The Lord will Thresh and Winnow

By Elizabeth Prata

It’s vacation week for much of America. I’m going to go a little easy myself this week and get a bunch of reading done. I thought for this week I’d bring forward some of the early essays I wrote.

With 5,200 essays written here since 2009, there are some you may have missed, lol. I published this one in May 2009. You can see my heart even since the earliest days of this blog. Agricultural allusions, and judgment.

bd618-sheavesSheaves of Wheat, Van Gogh

God uses a process as an example in His Word that would have been immediately identifiable to His agricultural people: threshing and winnowing. He talks of the threshing floor, the threshing barn, the winnowing fan and fork, chaff and sheaves…all these are examples of His sorting process in judgment. We have lost contact with the land. Do we fully understand know what these prophetic scriptures mean? Most of them refer to the end of days and final admonitions and judgments. We should learn them.

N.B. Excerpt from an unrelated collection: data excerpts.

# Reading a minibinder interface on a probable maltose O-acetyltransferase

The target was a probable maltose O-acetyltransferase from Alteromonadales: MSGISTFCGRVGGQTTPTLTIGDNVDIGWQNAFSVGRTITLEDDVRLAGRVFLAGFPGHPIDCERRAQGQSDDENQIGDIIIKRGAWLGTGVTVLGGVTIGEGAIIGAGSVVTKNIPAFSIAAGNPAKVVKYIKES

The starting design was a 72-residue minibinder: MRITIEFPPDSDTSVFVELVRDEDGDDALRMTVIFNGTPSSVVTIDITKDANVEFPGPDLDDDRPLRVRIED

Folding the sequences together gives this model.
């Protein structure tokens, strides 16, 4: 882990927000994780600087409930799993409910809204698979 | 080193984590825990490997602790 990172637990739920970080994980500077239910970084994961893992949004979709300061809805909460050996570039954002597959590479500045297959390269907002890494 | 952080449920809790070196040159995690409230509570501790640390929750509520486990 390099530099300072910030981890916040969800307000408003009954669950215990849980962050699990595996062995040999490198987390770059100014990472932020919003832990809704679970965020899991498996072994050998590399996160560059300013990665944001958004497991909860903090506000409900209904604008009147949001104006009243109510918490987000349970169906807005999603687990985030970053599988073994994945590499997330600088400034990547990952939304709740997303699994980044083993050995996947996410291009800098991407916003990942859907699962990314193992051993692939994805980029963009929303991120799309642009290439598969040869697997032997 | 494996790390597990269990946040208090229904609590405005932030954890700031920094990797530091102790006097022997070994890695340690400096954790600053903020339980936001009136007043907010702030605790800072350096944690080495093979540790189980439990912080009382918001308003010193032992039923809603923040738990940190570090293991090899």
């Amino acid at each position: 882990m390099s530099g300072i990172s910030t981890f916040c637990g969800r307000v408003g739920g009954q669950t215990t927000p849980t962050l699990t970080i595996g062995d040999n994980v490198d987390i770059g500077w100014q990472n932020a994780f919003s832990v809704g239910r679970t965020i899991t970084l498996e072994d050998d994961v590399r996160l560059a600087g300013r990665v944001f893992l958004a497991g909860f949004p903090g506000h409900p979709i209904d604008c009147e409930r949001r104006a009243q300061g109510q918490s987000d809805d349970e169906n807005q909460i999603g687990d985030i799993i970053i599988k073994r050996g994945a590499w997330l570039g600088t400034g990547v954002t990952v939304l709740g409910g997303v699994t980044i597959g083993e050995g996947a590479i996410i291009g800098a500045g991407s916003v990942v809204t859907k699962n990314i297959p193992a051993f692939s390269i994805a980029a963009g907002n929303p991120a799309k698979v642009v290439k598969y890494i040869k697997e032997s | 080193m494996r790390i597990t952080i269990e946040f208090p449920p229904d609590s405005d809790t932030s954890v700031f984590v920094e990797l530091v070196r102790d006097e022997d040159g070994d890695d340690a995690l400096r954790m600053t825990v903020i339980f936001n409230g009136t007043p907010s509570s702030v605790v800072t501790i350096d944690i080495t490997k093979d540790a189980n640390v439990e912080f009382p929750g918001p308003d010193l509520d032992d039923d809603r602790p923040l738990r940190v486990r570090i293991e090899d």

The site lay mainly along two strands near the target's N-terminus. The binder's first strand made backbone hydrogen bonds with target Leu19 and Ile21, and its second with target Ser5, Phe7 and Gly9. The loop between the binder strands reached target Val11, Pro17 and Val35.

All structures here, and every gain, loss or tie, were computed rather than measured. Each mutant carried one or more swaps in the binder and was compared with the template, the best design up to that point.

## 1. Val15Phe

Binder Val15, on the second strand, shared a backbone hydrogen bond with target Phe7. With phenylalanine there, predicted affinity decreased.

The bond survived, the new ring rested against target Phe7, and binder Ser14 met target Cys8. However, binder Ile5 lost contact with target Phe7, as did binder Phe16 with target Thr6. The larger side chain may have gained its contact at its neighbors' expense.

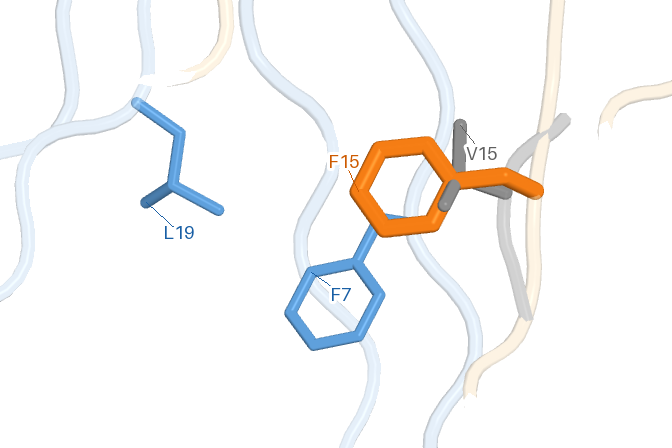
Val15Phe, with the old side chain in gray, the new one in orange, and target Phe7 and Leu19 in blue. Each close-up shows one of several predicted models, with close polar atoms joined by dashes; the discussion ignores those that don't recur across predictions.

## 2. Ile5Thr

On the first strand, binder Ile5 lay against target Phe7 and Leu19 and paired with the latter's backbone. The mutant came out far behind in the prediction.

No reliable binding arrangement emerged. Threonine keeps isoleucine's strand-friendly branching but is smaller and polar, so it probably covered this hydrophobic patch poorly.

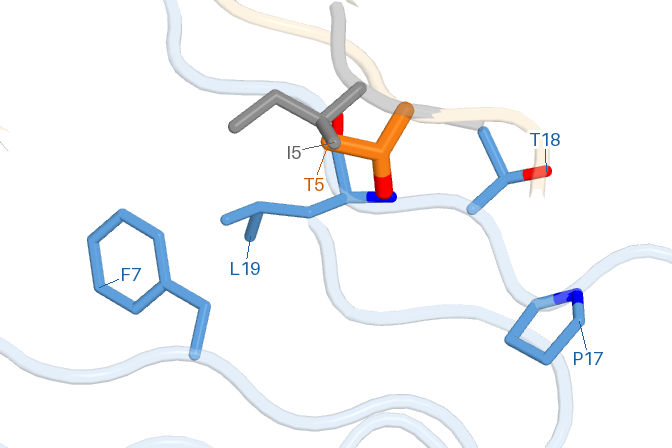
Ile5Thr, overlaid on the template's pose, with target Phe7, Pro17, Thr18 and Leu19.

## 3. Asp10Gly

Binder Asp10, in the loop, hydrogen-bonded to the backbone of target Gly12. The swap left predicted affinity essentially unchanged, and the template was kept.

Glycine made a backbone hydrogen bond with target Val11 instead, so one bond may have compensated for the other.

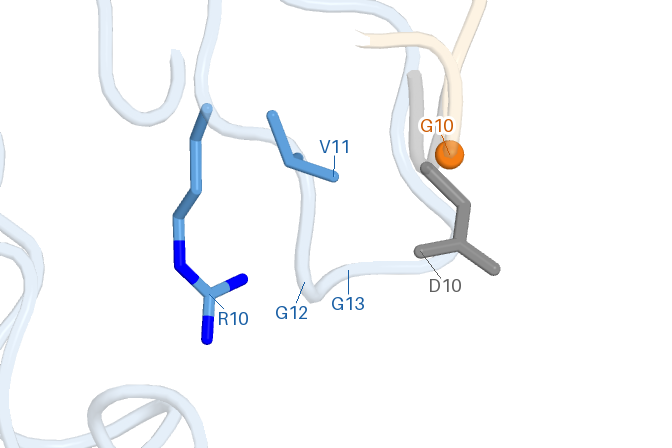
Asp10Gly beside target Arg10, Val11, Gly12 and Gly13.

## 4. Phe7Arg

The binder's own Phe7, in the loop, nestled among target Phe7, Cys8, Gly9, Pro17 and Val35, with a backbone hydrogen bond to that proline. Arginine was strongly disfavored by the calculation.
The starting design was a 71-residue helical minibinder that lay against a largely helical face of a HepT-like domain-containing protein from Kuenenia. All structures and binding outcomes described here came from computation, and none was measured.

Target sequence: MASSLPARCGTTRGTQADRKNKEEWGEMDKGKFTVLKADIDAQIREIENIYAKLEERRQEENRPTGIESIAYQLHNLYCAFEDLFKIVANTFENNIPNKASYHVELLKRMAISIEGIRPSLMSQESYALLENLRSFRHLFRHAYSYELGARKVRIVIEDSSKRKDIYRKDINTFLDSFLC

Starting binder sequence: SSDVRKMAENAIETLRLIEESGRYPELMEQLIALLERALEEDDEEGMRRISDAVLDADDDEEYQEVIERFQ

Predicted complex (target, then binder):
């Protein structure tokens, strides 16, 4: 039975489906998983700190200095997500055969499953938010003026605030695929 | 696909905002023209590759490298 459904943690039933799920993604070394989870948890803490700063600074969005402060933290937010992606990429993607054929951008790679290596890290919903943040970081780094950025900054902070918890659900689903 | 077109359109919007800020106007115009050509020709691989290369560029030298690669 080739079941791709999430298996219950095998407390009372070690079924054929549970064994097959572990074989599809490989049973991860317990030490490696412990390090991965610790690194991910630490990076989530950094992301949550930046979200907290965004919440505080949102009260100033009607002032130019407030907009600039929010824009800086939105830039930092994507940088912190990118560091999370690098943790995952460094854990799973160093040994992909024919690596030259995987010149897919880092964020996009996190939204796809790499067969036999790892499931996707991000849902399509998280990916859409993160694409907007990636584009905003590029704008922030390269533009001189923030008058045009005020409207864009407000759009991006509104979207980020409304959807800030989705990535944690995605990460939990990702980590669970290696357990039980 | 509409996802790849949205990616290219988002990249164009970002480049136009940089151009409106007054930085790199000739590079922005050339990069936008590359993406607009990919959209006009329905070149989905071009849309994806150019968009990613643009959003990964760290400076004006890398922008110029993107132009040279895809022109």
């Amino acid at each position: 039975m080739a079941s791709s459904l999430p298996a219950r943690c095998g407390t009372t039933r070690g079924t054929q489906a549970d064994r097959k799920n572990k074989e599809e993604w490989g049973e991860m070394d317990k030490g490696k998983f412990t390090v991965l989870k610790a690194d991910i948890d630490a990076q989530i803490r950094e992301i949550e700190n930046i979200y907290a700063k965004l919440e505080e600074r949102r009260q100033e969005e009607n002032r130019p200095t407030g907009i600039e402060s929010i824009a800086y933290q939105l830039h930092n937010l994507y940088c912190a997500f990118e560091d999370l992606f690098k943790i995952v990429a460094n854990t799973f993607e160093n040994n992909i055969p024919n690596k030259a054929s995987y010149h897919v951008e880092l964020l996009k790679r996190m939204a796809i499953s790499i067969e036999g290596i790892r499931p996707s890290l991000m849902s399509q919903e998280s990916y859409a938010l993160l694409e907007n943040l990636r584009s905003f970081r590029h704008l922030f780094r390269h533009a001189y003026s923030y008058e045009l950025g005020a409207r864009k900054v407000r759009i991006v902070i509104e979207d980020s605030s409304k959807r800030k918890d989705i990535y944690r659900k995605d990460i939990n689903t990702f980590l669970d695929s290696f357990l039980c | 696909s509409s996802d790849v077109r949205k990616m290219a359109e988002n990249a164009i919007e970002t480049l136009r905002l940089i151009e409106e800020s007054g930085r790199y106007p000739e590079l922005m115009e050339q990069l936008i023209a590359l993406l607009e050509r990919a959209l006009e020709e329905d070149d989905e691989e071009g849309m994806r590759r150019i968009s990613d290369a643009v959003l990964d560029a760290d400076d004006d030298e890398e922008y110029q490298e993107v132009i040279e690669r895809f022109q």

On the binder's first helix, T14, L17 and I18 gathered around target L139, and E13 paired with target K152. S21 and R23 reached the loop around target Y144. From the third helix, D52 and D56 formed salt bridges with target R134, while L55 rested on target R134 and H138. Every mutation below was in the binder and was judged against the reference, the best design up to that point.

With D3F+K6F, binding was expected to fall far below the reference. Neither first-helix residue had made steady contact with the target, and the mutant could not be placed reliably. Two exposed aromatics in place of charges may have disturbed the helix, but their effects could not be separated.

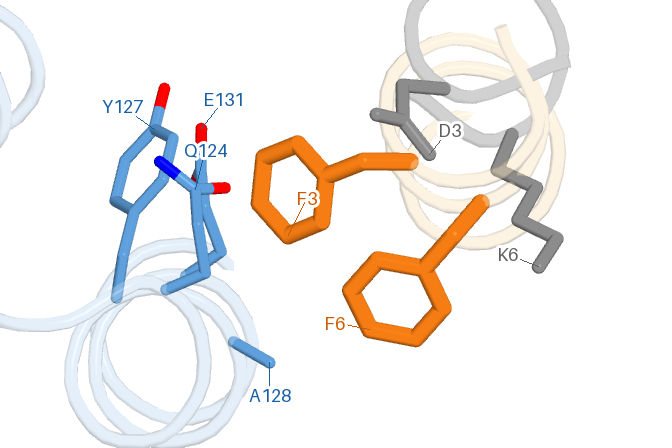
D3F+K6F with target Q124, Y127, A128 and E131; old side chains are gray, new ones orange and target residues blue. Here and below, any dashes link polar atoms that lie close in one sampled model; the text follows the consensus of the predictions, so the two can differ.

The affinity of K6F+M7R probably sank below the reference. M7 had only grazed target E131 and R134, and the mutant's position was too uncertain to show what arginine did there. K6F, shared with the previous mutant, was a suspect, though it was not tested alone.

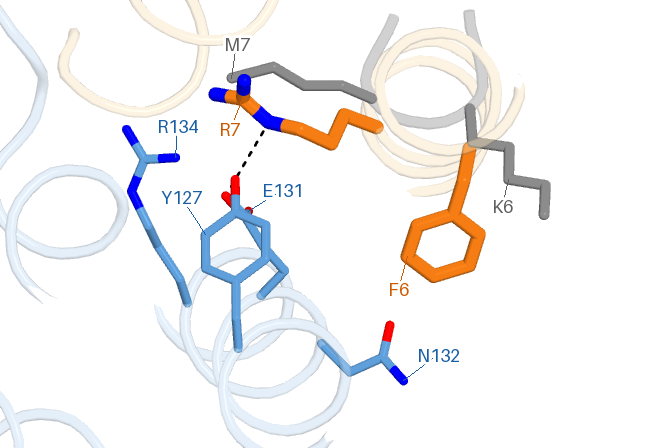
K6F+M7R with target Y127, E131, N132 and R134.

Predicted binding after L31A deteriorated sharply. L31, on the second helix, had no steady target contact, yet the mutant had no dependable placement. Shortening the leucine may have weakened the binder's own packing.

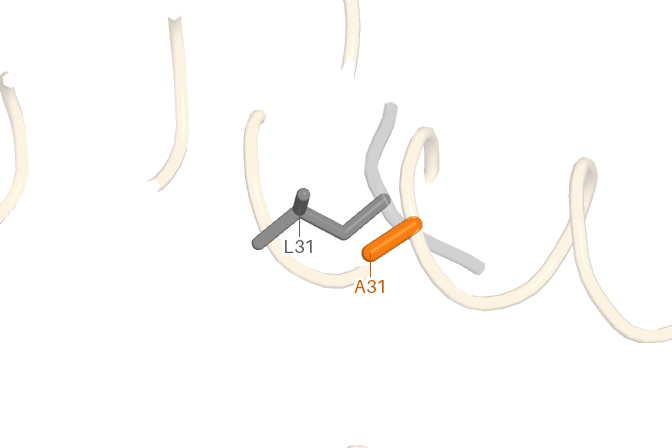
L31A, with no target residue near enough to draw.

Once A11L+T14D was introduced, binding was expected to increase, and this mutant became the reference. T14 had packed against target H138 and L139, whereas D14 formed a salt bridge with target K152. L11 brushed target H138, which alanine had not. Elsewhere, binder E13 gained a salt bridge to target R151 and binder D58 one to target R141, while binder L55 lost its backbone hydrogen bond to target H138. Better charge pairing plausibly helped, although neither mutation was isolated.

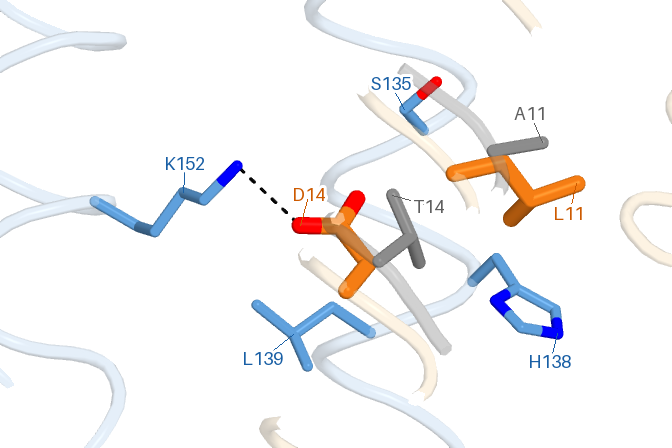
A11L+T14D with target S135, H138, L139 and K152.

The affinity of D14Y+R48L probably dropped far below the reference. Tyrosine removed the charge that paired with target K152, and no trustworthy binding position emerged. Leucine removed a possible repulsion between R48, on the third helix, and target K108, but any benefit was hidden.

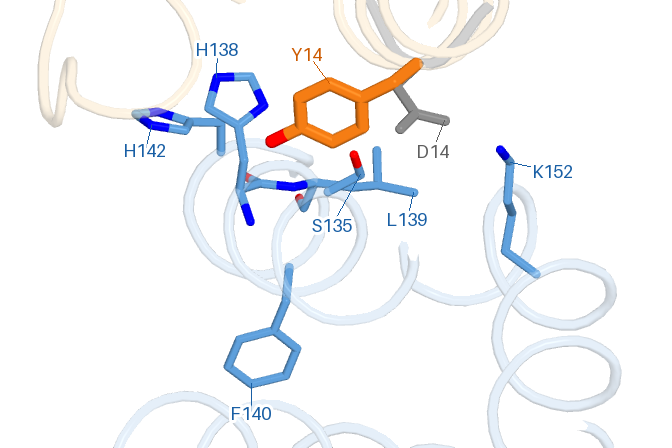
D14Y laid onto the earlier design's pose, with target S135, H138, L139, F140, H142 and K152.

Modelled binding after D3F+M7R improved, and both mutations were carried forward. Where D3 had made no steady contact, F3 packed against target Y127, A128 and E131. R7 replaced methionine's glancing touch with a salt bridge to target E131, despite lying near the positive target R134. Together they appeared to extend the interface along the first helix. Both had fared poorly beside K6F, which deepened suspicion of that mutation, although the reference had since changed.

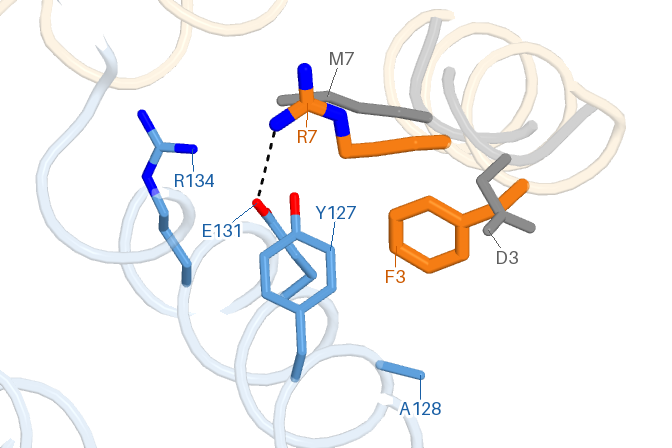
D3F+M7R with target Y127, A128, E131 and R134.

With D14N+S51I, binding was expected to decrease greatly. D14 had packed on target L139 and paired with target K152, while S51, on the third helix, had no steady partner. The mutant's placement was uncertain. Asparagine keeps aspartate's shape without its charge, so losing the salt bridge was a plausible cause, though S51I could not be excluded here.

For behold, the day is coming, burning like a furnace; and all the arrogant and every evildoer will be chaff; and the day that is coming will set them ablaze,” says the LORD of hosts, “so that it will leave them neither root nor branch.” (Malachi 4:1)

Before the decree takes effect–The day passes like the chaff–Before the burning anger of the LORD comes upon you, Before the day of the LORD’S anger comes upon you. (Zephaniah 2:2)

You will winnow them, and the wind will carry them away, And the storm will scatter them; But you will rejoice in the LORD, You will glory in the Holy One of Israel. (Isaiah 41:16)

His winnowing fork is in his hand, and he will clear his threshing floor, gathering his wheat into the barn and burning up the chaff with unquenchable fire. (Matthew 3:12, Luke 3:17

Threshing floor

After reaping, the grain is gathered and prepared for processing. In Jesus’ times, the main grains were wheat, which made better bread but required good soil and water, two items lacking in the desert; and barley. Barley was used for bread by less wealthy people, because it would grow in harsh conditions with more ease.

(John 6:9:”There is a lad here who has five barley loaves and two fish, but what are these for so many people?“)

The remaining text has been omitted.